A “nursing home” may be the common name for all kinds of senior living and retirement facilities, but its true purpose is to provide skilled nursing. This is the highest level of senior care offered outside of the hospital. Often, skilled nursing residents have chronic conditions that require ongoing monitoring. In addition to daily care, skilled nursing facilities regularly offer rehab services such as physical, occupational, and speech therapies. 

What is a Life Plan Community?

Simply stated, a Life Plan Community (also known as a continuing care retirement community) is a self-contained community that provides multiple stages in the continuum of care so a resident can access the additional support they need as their health changes over time.

In the continuum of senior living care, a nursing home—or, more correctly, skilled nursing—falls around the midpoint. Residents in independent living are significantly more autonomous, assisted living residents need a degree of help, skilled nursing residents rely on medical assistance or rehabilitative services (or both) every day, and memory care patients receive 24-hour support.

What are the differences between the two?

The biggest difference is lifestyle. In addition to a continuum of care, a Life Plan Community—including Springpoint’s senior living communities in New Jersey and Delaware—is often a self-contained neighborhood where you can find amenities, activities, and a more expansive lifestyle experience than is common for a more service-oriented stand-alone skilled nursing facility. 

Another major difference is the sense of stability and predictability that comes with living in a Life Plan Community. Many seniors choose to move into a Life Plan Community’s independent living neighborhood in their early golden years so they can fully immerse themselves in the community, develop friendships, and take maximum advantage of amenities that cater to an active senior lifestyle.

Taking advantage of the wellness resources, increased socialization, and reduced responsibilities for things like home maintenance all help keep active, healthy seniors in top condition longer. What’s more, the knowledge that care will be there when they need it brings peace of mind, while the ability to plan for the future financially is also quite appealing.

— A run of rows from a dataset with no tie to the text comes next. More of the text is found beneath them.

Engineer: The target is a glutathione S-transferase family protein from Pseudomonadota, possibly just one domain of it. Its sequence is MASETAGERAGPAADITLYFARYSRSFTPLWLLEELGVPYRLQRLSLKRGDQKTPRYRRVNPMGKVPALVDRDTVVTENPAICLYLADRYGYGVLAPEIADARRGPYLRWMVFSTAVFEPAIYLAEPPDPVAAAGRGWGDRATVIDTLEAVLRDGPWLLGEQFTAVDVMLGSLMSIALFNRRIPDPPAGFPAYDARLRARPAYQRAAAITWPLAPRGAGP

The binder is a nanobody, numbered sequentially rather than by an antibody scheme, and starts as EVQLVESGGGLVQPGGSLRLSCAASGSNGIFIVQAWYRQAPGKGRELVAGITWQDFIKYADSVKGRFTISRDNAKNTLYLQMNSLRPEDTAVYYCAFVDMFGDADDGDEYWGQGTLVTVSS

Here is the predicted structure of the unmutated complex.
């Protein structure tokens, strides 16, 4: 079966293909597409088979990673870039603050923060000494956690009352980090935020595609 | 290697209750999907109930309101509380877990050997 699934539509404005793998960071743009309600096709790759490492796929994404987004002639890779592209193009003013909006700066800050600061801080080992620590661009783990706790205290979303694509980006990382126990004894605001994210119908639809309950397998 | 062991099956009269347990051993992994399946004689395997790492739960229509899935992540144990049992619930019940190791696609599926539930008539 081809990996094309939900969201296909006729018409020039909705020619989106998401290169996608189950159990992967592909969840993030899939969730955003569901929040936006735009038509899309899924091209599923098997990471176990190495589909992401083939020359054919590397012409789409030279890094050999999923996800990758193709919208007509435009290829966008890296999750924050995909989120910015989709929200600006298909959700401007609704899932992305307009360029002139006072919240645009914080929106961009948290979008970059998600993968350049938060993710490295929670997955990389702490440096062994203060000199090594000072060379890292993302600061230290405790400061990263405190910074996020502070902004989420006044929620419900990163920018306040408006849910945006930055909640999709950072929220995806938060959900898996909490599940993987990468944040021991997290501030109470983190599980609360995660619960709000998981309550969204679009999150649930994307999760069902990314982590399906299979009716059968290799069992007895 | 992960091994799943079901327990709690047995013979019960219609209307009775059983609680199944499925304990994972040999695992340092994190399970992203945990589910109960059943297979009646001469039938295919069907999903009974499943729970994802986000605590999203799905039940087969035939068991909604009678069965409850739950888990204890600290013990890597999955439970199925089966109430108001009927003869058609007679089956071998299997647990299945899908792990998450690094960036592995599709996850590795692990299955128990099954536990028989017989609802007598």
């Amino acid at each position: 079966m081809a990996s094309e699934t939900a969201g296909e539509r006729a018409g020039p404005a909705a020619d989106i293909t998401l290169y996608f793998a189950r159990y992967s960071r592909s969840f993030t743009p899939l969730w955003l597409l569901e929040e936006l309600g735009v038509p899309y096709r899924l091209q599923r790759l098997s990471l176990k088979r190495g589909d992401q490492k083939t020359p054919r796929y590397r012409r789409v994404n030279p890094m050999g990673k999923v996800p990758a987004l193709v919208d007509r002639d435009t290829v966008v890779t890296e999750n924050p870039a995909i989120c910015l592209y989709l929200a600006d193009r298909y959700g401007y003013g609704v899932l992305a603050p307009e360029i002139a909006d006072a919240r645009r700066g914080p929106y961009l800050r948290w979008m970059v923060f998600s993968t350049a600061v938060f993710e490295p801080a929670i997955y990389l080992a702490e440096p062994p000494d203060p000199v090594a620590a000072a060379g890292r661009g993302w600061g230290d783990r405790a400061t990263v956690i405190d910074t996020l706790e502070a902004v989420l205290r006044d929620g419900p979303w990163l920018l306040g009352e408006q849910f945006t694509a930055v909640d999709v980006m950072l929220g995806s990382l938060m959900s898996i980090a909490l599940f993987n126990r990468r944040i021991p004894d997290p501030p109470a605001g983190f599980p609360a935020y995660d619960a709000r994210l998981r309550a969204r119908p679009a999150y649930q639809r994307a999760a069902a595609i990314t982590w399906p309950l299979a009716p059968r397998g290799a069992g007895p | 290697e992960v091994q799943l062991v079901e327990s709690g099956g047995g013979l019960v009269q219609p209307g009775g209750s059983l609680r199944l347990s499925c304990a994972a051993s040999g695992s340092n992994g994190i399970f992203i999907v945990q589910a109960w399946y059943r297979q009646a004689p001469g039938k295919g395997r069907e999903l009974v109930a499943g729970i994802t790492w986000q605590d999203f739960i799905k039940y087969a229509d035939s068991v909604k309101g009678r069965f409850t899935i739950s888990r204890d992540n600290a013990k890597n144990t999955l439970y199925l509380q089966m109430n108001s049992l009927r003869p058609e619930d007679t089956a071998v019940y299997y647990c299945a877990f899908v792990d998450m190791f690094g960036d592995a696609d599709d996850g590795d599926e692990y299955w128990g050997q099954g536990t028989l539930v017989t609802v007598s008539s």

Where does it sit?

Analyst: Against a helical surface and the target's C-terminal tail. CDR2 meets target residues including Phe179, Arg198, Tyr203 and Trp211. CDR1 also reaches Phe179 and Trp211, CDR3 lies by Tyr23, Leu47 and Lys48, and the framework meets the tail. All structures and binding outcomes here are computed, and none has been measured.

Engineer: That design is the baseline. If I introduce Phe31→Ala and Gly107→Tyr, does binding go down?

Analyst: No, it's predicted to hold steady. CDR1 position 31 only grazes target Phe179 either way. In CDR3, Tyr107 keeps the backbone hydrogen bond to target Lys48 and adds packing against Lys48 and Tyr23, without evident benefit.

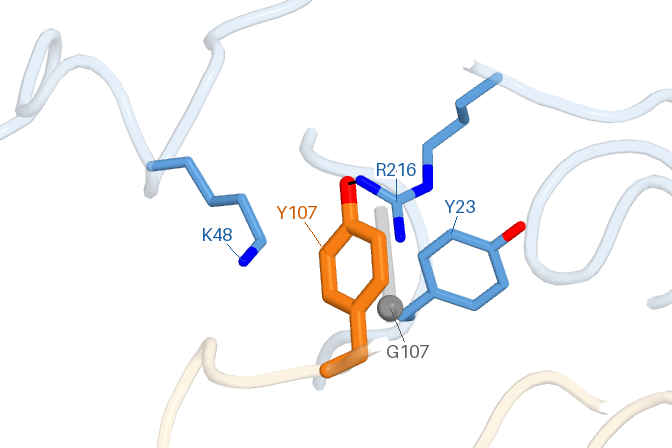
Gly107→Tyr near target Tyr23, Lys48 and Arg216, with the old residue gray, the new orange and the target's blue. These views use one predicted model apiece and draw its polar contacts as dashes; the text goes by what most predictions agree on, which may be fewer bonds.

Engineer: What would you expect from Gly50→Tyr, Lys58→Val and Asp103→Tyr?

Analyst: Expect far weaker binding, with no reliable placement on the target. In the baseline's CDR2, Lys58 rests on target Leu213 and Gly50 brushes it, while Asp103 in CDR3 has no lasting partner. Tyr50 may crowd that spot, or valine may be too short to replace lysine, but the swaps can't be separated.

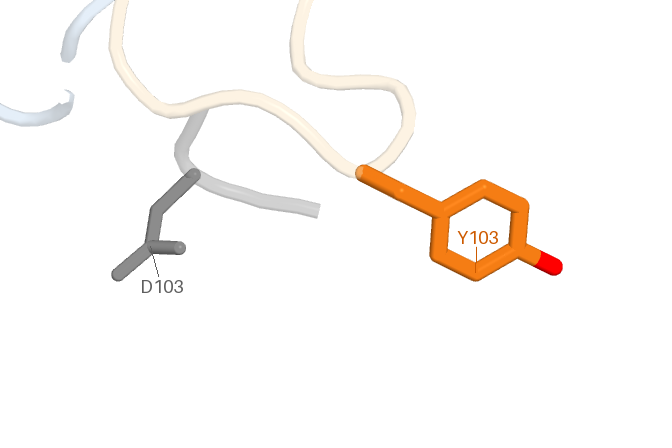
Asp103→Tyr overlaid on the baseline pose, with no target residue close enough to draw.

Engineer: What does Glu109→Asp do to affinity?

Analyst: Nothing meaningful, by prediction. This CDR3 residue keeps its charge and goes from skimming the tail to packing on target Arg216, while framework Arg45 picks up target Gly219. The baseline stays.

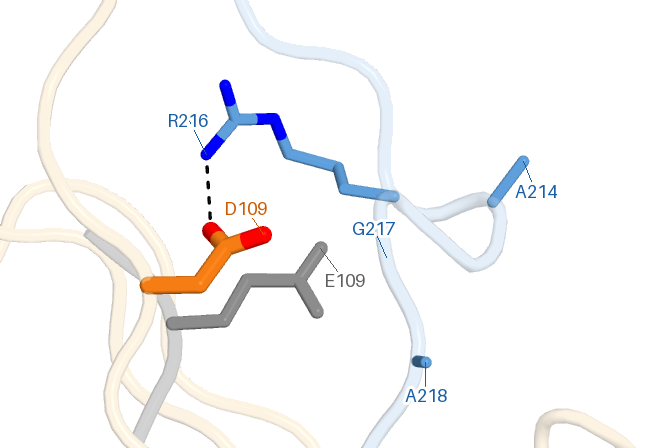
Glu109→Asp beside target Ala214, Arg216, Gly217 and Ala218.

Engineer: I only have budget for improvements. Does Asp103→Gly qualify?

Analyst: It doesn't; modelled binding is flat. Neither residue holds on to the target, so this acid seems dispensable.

How do Life Plan Communities work?

As a resident of a Life Plan Community, you can expect to pay a monthly service fee that covers your residence, utilities, services, and amenities so you can easily budget for the future. At Springpoint, we offer a variety of contract options for entrance fees that are designed to help you achieve your financial goals. In addition, our Lifecare option allows you to safeguard your finances against rising and unexpected healthcare costs in the future.